3. Track your improvement
As a personal trainer, it's important to know how to set achievable and measurable goals. Find a method for tracking your improvement and measuring your progression. Consider asking clients to rate your performance in specific areas to help you measure your improvement. For example, you may ask clients to rate your fitness knowledge based on how well they feel their exercise plans function. Or, you may ask them to rate your patience or ability to motivate them during workouts.
Personal trainer skills in the workplace
Here are some tips you can use to show personal trainer skills in the workplace:
Set clear and achievable goals. As a personal trainer, you can use goal-setting skills to make goals for your career and performance in the workplace.
Motivate and inspire others. You can use motivational skills to inspire clients. Consider using motivational skills to help colleagues and other trainers find motivation as well.
Manage your time efficiently. Use organisational skills to schedule client appointments and manage time so you can create fitness plans and be punctual to meetings with clients.
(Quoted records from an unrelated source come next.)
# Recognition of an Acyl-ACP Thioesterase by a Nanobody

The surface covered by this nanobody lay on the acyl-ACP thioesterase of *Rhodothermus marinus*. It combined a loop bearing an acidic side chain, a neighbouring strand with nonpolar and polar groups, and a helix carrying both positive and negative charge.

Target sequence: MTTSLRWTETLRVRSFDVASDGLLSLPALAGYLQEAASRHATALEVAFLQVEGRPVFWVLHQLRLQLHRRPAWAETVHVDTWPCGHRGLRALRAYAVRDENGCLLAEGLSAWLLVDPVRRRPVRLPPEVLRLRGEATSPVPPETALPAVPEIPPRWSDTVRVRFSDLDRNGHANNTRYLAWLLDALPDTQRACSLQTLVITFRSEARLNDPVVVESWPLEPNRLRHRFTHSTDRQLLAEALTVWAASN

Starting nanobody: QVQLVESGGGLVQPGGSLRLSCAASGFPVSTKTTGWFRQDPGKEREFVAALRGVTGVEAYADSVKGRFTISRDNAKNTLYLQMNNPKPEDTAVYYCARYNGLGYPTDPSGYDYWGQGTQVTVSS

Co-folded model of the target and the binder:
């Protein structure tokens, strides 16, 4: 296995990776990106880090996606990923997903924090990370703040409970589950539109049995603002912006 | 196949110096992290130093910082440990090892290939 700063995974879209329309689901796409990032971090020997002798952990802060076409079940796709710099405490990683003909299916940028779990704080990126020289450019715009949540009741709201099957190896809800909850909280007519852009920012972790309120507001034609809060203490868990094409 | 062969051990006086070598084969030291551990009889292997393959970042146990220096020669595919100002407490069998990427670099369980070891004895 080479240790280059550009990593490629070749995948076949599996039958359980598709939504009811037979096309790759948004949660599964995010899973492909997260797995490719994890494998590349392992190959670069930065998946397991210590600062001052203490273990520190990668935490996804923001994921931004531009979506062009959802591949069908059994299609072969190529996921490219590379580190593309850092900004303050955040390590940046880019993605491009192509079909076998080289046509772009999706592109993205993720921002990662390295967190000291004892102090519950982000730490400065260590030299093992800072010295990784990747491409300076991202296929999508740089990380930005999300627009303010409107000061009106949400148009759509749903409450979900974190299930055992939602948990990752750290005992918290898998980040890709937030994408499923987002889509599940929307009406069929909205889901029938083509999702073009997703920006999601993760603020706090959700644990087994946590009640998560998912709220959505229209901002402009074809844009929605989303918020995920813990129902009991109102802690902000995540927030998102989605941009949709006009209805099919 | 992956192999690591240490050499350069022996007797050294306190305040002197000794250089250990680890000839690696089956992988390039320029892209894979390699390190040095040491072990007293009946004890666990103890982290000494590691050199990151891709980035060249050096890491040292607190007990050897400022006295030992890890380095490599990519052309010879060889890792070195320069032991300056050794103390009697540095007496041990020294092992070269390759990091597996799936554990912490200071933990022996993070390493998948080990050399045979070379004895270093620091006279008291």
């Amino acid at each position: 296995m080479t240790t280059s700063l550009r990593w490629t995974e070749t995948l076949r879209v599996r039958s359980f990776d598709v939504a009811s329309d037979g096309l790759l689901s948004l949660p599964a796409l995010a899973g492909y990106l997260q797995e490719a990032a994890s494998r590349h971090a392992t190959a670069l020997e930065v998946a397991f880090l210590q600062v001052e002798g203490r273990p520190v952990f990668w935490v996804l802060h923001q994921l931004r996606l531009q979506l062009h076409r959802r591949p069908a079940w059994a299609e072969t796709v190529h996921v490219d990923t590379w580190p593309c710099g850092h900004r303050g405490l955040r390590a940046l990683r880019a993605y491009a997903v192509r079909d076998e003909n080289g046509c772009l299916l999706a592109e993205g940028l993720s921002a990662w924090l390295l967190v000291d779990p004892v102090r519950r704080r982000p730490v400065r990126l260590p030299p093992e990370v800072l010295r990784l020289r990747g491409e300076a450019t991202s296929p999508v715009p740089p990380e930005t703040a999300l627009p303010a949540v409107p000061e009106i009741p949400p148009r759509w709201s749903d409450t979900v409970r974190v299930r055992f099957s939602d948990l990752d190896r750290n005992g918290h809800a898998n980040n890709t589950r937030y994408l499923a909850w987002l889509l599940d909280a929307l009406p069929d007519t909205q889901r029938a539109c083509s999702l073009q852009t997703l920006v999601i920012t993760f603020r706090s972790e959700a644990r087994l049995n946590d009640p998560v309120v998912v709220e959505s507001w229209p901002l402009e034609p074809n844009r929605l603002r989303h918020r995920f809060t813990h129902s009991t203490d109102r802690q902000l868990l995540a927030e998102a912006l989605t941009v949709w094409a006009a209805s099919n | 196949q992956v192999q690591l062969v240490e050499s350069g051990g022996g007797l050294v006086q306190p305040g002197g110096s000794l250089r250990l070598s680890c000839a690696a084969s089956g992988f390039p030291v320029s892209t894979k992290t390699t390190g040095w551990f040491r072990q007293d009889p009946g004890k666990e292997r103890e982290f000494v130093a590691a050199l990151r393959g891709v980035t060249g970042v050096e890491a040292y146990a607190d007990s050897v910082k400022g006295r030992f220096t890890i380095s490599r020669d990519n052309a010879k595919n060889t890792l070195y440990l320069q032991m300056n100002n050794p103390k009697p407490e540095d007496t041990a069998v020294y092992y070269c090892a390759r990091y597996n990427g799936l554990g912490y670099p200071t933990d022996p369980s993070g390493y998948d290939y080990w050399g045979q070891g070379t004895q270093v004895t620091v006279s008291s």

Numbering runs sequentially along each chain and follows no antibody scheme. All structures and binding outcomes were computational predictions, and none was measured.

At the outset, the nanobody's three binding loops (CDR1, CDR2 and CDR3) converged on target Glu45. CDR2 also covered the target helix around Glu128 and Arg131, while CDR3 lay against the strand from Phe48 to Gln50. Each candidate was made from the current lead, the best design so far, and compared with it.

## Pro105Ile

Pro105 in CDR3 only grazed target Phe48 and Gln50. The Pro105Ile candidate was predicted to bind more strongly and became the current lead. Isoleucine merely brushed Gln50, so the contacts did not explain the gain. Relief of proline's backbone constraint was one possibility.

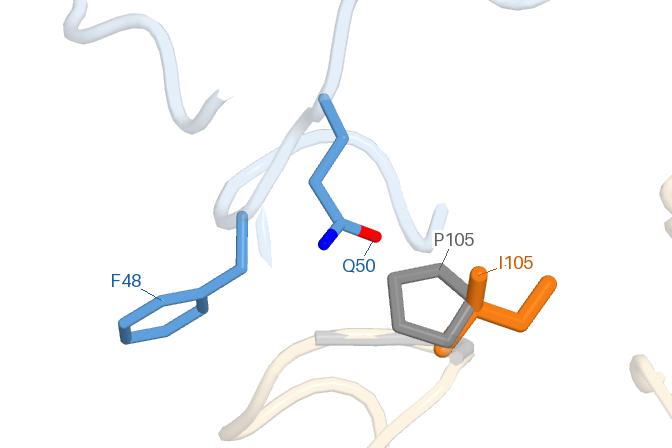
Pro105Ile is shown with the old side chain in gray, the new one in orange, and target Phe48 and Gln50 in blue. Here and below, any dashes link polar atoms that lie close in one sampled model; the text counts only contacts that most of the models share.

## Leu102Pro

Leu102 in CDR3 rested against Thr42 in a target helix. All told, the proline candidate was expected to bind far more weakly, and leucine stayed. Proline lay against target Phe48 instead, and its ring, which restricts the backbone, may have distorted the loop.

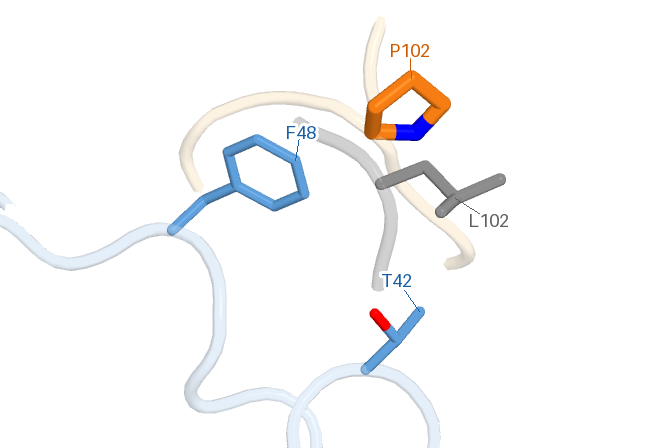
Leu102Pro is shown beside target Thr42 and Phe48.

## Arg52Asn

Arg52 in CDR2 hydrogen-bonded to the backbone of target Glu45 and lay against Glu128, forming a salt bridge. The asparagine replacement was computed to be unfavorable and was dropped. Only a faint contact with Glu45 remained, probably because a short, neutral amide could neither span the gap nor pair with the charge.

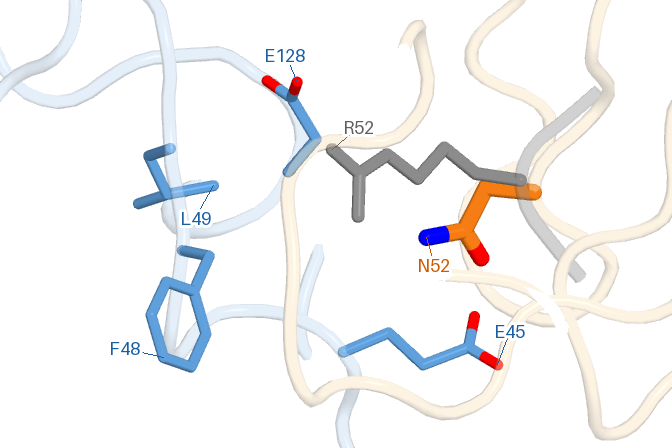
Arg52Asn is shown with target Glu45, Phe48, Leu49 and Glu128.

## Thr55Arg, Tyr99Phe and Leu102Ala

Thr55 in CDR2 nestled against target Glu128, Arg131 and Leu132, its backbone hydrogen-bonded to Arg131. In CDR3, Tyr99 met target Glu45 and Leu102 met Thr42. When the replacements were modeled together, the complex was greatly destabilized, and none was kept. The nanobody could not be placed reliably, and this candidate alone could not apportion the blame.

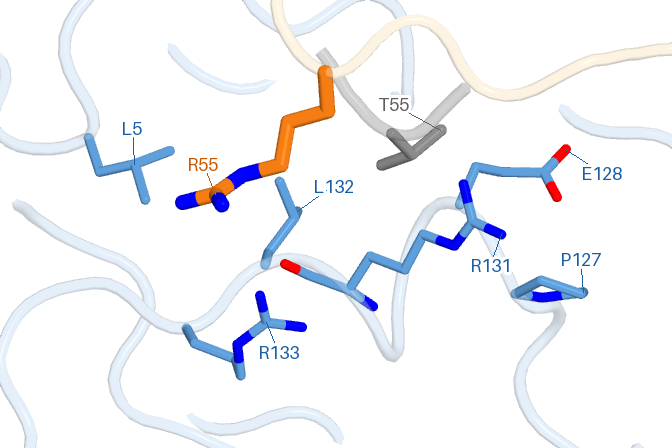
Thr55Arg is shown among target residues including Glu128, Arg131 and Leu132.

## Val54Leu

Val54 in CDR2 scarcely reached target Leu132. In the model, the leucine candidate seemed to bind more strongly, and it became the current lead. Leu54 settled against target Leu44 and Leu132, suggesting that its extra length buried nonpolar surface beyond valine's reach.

How to highlight personal trainer skills
These are some different ways you can highlight personal trainer skills during the job-seeking process:
Personal trainer skills for a resume or cover letter
On a resume or in a cover letter, you can highlight your training skills by providing specific figures for how you used each skill. For example, rather than, I scheduled appointments with many clients, consider, I used organisational skills to schedule appointments with more than seven clients each day while managing fitness plans and answering general fitness questions outside of appointments. Adding specific figures can help you show how your skills are relevant and effective.
Personal trainer skills for a job interview
During job interviews, you can use examples to provide additional context for your training skills. You may also detail how you developed those skills. For example, you may explain how you learned to motivate others while working as a volunteer basketball coach, or how your internship at a hospital allowed you to develop your empathy.